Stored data
----------------
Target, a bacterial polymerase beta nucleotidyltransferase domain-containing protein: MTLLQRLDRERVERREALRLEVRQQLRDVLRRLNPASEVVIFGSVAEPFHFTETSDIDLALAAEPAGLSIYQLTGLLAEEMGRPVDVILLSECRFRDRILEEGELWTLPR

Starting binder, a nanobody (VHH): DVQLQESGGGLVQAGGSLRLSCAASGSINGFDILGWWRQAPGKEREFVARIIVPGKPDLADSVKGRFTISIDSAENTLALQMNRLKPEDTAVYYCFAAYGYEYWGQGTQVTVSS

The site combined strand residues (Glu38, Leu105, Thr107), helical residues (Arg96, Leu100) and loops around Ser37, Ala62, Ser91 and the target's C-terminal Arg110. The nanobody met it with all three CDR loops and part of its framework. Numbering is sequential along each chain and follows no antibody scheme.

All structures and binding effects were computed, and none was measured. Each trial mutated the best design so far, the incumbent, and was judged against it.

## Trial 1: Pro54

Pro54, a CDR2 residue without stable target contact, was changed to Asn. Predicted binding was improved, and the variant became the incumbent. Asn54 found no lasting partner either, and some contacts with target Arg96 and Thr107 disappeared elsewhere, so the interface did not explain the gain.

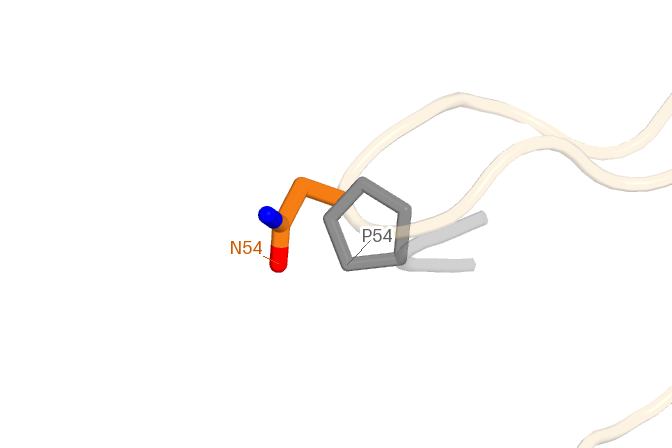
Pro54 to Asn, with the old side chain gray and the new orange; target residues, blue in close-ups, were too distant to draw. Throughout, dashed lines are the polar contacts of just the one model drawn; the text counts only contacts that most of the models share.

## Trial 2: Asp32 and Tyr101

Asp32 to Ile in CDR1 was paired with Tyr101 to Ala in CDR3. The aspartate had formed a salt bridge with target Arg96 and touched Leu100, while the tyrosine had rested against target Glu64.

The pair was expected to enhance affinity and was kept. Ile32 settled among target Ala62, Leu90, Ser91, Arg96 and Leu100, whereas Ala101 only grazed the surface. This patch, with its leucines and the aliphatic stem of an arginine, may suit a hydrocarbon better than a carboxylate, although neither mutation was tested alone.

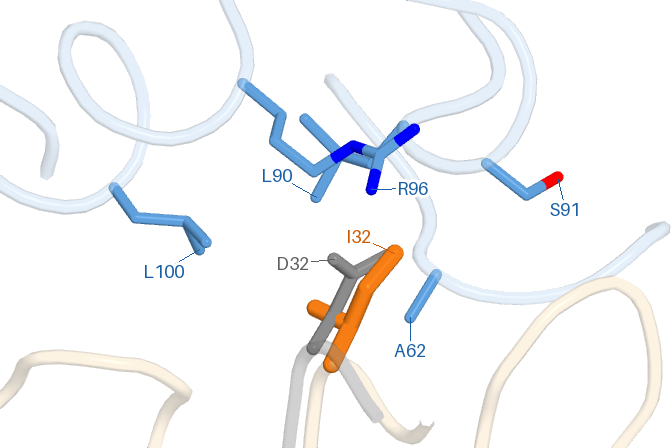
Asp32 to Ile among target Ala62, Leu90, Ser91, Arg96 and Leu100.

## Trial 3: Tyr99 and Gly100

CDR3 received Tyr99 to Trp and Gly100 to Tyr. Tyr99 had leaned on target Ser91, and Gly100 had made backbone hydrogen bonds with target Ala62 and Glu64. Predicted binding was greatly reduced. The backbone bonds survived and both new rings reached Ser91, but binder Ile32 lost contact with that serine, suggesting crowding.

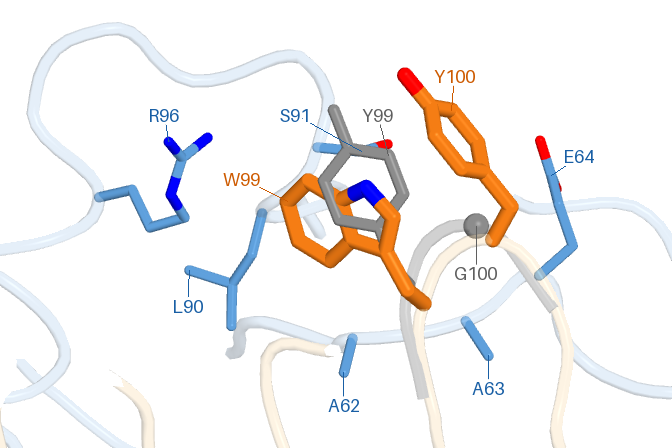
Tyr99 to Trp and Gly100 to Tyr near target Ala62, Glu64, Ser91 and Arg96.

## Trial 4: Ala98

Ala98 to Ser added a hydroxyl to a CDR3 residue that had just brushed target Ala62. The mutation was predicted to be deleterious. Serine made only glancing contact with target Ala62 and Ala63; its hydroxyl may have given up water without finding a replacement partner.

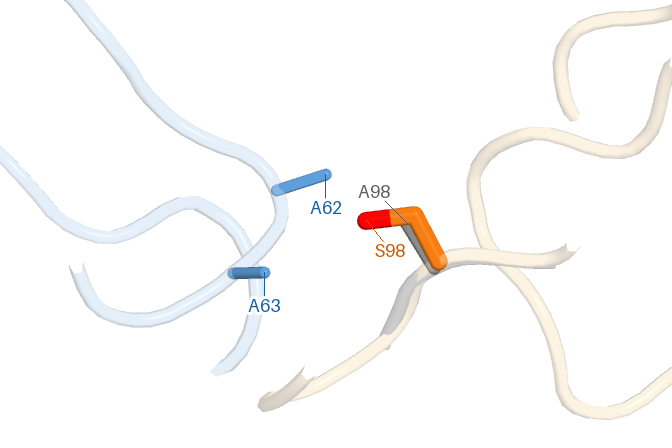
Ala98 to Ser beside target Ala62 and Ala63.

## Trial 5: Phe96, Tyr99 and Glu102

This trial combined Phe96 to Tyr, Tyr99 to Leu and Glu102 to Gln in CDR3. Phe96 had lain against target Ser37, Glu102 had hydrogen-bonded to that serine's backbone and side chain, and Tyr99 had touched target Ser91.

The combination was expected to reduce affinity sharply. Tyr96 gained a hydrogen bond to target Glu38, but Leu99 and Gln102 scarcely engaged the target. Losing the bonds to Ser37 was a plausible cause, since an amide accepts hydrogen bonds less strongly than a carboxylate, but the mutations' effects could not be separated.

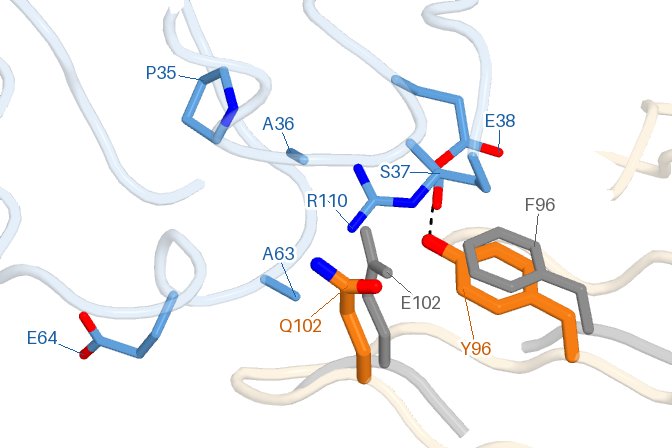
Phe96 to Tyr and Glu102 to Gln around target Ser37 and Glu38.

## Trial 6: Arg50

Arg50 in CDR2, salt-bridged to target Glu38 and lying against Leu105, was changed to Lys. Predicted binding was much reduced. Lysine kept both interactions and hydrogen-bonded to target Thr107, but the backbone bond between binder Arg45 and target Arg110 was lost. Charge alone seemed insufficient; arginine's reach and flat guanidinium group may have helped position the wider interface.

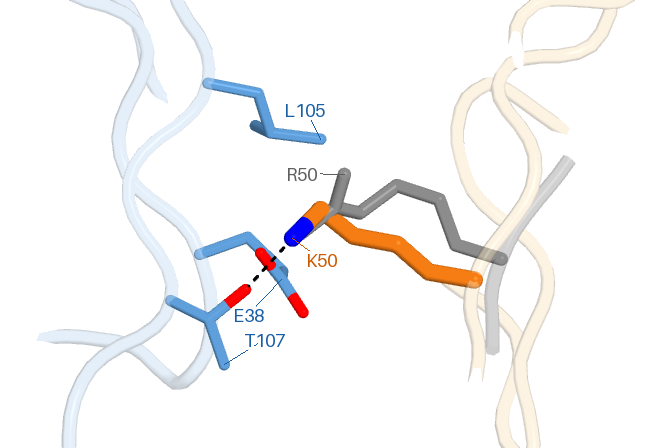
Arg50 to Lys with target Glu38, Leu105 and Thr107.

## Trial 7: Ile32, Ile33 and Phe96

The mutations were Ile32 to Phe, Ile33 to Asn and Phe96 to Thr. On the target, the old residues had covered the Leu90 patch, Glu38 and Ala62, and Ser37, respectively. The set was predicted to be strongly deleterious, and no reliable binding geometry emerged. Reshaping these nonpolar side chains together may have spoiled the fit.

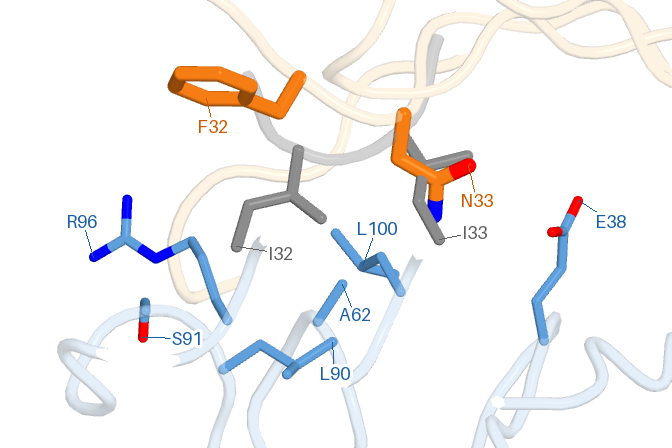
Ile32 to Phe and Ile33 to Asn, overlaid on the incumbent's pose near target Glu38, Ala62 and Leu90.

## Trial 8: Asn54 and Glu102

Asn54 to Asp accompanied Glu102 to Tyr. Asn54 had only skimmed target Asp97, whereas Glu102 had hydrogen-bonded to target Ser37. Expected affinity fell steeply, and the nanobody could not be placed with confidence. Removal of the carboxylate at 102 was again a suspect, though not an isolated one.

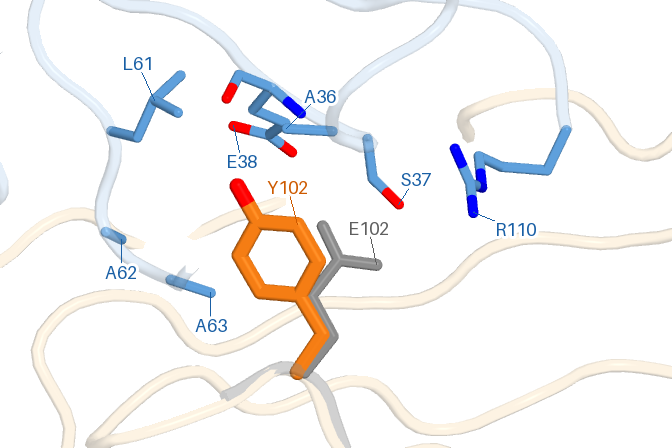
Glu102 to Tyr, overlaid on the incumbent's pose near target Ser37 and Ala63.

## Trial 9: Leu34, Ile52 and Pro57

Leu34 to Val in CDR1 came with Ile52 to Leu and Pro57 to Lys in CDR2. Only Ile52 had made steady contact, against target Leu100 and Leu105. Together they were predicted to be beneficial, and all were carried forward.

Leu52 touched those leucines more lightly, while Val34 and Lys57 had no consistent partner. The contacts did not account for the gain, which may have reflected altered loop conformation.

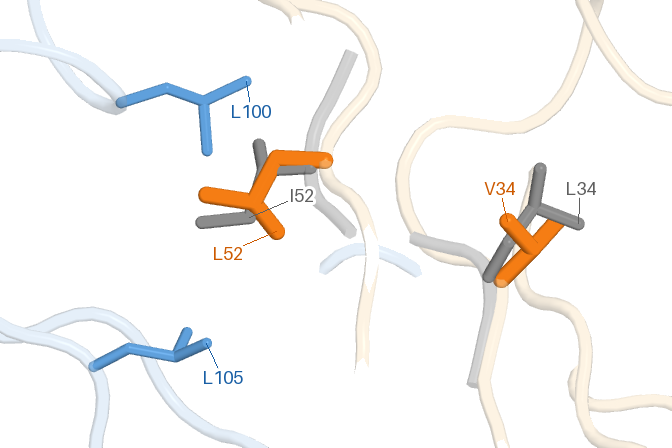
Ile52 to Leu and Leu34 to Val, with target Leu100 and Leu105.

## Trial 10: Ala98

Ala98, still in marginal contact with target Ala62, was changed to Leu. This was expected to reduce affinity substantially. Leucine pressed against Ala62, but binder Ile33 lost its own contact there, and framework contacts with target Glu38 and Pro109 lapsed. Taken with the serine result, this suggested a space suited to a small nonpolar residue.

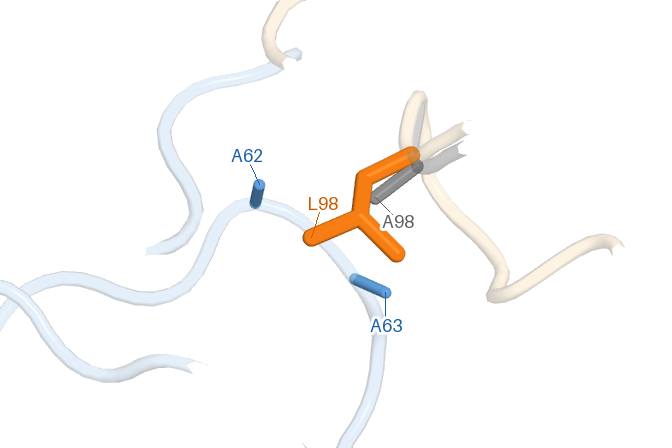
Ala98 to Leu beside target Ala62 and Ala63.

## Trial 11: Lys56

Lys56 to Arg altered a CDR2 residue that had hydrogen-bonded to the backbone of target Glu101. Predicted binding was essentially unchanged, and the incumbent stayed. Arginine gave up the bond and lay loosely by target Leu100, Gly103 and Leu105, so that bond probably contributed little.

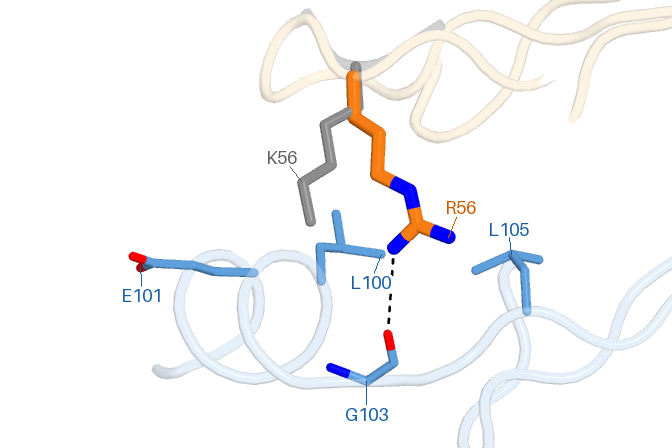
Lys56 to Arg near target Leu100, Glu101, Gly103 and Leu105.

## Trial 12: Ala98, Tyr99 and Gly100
----------------
_Work instructions:_
Transcribe every line from the one with "## Trial 10: Ala98" to the last line of the records above, exactly, excluding pictures.

_Result for this task:_
## Trial 10: Ala98

Ala98, still in marginal contact with target Ala62, was changed to Leu. This was expected to reduce affinity substantially. Leucine pressed against Ala62, but binder Ile33 lost its own contact there, and framework contacts with target Glu38 and Pro109 lapsed. Taken with the serine result, this suggested a space suited to a small nonpolar residue.

Ala98 to Leu beside target Ala62 and Ala63.

## Trial 11: Lys56

Lys56 to Arg altered a CDR2 residue that had hydrogen-bonded to the backbone of target Glu101. Predicted binding was essentially unchanged, and the incumbent stayed. Arginine gave up the bond and lay loosely by target Leu100, Gly103 and Leu105, so that bond probably contributed little.

Lys56 to Arg near target Leu100, Glu101, Gly103 and Leu105.

## Trial 12: Ala98, Tyr99 and Gly100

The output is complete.